* **Data records**:
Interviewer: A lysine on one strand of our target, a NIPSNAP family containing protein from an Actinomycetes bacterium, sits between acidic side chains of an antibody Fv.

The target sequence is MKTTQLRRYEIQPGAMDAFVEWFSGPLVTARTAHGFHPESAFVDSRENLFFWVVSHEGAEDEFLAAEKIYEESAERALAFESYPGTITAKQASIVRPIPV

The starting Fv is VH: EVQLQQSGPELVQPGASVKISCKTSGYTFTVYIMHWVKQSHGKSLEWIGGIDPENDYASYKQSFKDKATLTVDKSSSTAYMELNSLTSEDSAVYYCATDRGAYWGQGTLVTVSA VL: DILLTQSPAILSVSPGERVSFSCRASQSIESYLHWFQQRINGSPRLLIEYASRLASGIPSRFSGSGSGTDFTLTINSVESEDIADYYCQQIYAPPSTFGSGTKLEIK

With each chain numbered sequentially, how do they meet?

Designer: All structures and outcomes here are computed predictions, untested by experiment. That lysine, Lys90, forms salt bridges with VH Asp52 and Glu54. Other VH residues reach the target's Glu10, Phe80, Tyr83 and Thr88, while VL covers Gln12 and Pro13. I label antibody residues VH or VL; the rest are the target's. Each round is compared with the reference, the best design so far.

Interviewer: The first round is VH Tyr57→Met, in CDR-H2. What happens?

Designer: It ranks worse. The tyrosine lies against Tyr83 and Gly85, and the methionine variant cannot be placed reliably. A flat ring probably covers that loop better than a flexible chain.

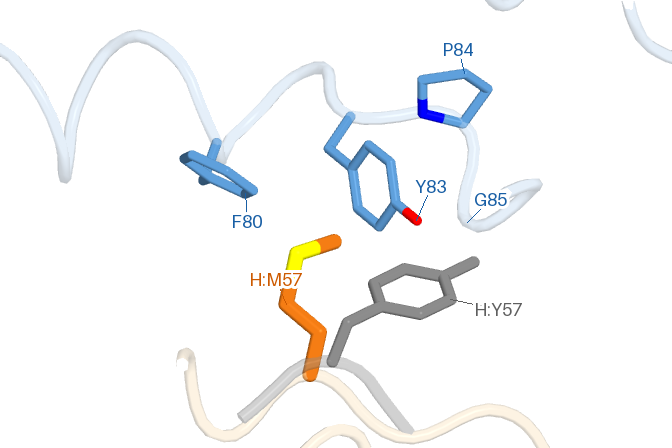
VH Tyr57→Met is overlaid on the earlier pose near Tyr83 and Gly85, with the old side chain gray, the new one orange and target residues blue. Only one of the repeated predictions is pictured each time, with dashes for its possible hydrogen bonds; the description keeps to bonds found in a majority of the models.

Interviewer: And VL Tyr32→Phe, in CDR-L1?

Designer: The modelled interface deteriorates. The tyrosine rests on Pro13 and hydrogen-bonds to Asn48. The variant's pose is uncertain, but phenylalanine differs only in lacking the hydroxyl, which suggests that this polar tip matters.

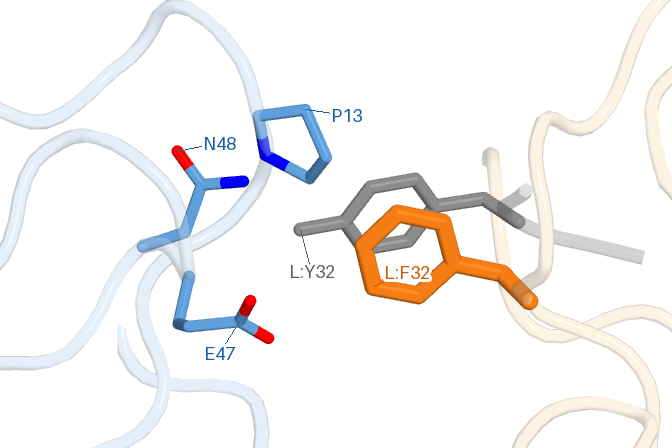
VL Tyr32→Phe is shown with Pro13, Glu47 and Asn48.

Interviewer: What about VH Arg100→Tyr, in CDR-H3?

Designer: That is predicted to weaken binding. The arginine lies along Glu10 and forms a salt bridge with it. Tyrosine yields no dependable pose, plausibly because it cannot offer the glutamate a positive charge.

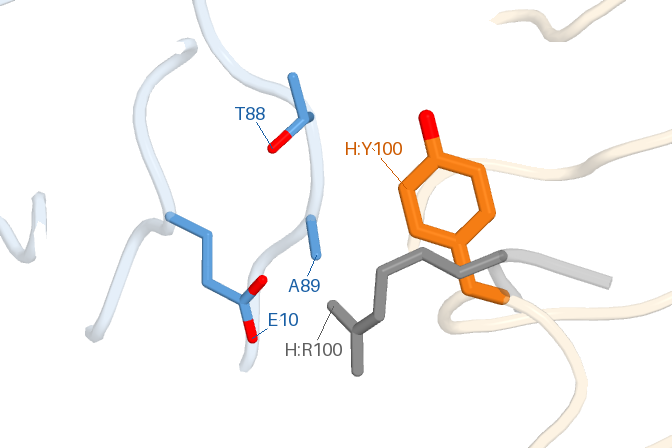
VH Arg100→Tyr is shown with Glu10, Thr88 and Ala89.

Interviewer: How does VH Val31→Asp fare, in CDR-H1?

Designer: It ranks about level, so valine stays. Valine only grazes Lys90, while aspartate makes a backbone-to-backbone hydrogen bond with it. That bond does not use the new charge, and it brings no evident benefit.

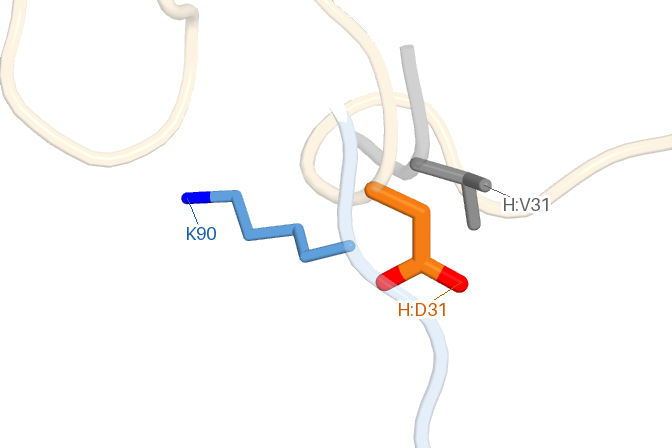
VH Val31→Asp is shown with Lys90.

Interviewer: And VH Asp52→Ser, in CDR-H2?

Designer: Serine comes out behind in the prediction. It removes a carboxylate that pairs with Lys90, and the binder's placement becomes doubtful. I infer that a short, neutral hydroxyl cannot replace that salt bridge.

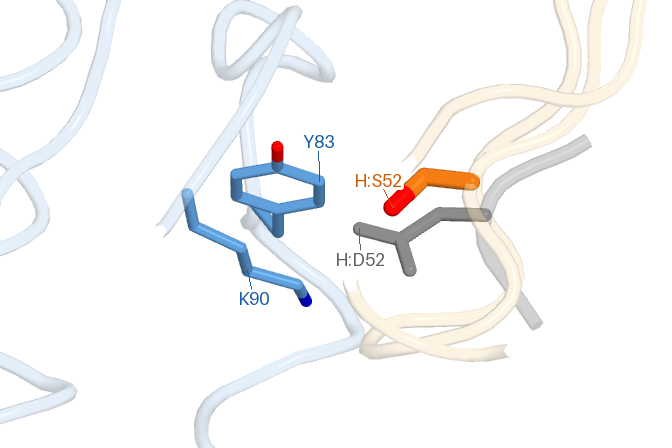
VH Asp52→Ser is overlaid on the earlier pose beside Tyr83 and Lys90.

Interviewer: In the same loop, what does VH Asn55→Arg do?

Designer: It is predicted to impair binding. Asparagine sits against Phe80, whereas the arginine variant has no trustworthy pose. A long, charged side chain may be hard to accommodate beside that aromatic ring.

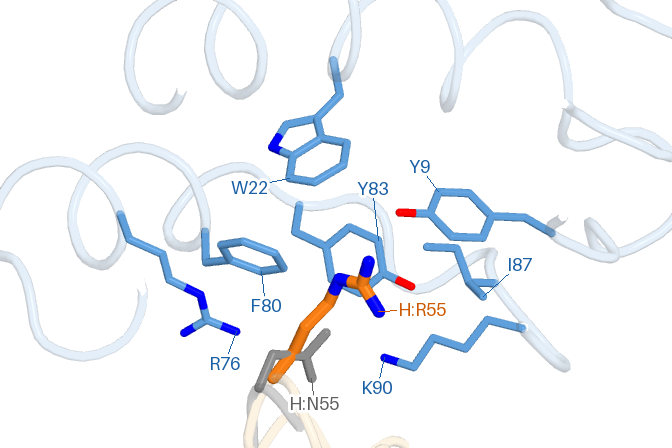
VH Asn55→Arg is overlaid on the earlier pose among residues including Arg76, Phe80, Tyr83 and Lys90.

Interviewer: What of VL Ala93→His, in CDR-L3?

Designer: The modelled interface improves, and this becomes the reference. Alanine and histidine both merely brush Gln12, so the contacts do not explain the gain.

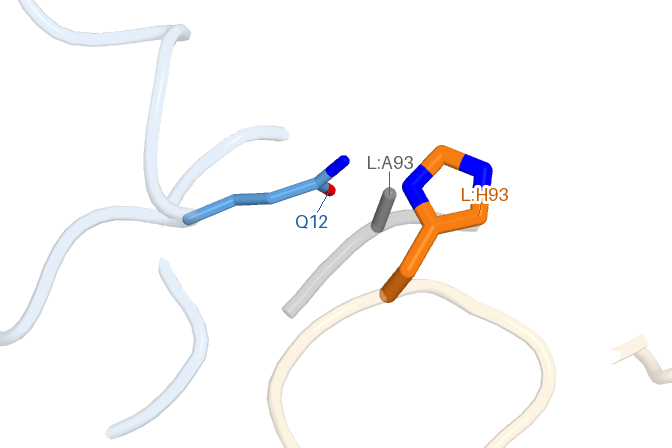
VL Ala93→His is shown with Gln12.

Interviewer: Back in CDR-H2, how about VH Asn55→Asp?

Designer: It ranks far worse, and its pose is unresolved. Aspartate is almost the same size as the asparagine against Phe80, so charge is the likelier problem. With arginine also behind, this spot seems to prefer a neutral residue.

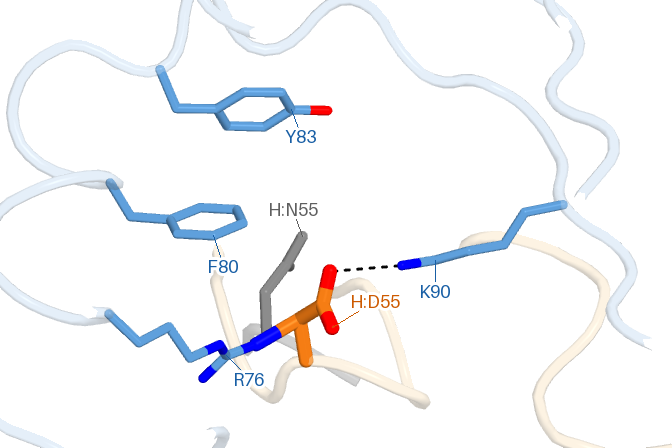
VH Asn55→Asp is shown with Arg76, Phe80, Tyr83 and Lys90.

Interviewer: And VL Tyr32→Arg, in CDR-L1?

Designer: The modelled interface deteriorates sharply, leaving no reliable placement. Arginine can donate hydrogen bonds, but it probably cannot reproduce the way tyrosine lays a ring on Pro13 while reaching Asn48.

* **Your instructions**: An exact copy of the lines above from the one with "The starting Fv" up to and including the one with "Designer: The modelled interface deteriorates." is required; reproduce only those lines, omitting all pictures.

* **Result**:
The starting Fv is VH: EVQLQQSGPELVQPGASVKISCKTSGYTFTVYIMHWVKQSHGKSLEWIGGIDPENDYASYKQSFKDKATLTVDKSSSTAYMELNSLTSEDSAVYYCATDRGAYWGQGTLVTVSA VL: DILLTQSPAILSVSPGERVSFSCRASQSIESYLHWFQQRINGSPRLLIEYASRLASGIPSRFSGSGSGTDFTLTINSVESEDIADYYCQQIYAPPSTFGSGTKLEIK

With each chain numbered sequentially, how do they meet?

Designer: All structures and outcomes here are computed predictions, untested by experiment. That lysine, Lys90, forms salt bridges with VH Asp52 and Glu54. Other VH residues reach the target's Glu10, Phe80, Tyr83 and Thr88, while VL covers Gln12 and Pro13. I label antibody residues VH or VL; the rest are the target's. Each round is compared with the reference, the best design so far.

Interviewer: The first round is VH Tyr57→Met, in CDR-H2. What happens?

Designer: It ranks worse. The tyrosine lies against Tyr83 and Gly85, and the methionine variant cannot be placed reliably. A flat ring probably covers that loop better than a flexible chain.

VH Tyr57→Met is overlaid on the earlier pose near Tyr83 and Gly85, with the old side chain gray, the new one orange and target residues blue. Only one of the repeated predictions is pictured each time, with dashes for its possible hydrogen bonds; the description keeps to bonds found in a majority of the models.

Interviewer: And VL Tyr32→Phe, in CDR-L1?

Designer: The modelled interface deteriorates. The tyrosine rests on Pro13 and hydrogen-bonds to Asn48. The variant's pose is uncertain, but phenylalanine differs only in lacking the hydroxyl, which suggests that this polar tip matters.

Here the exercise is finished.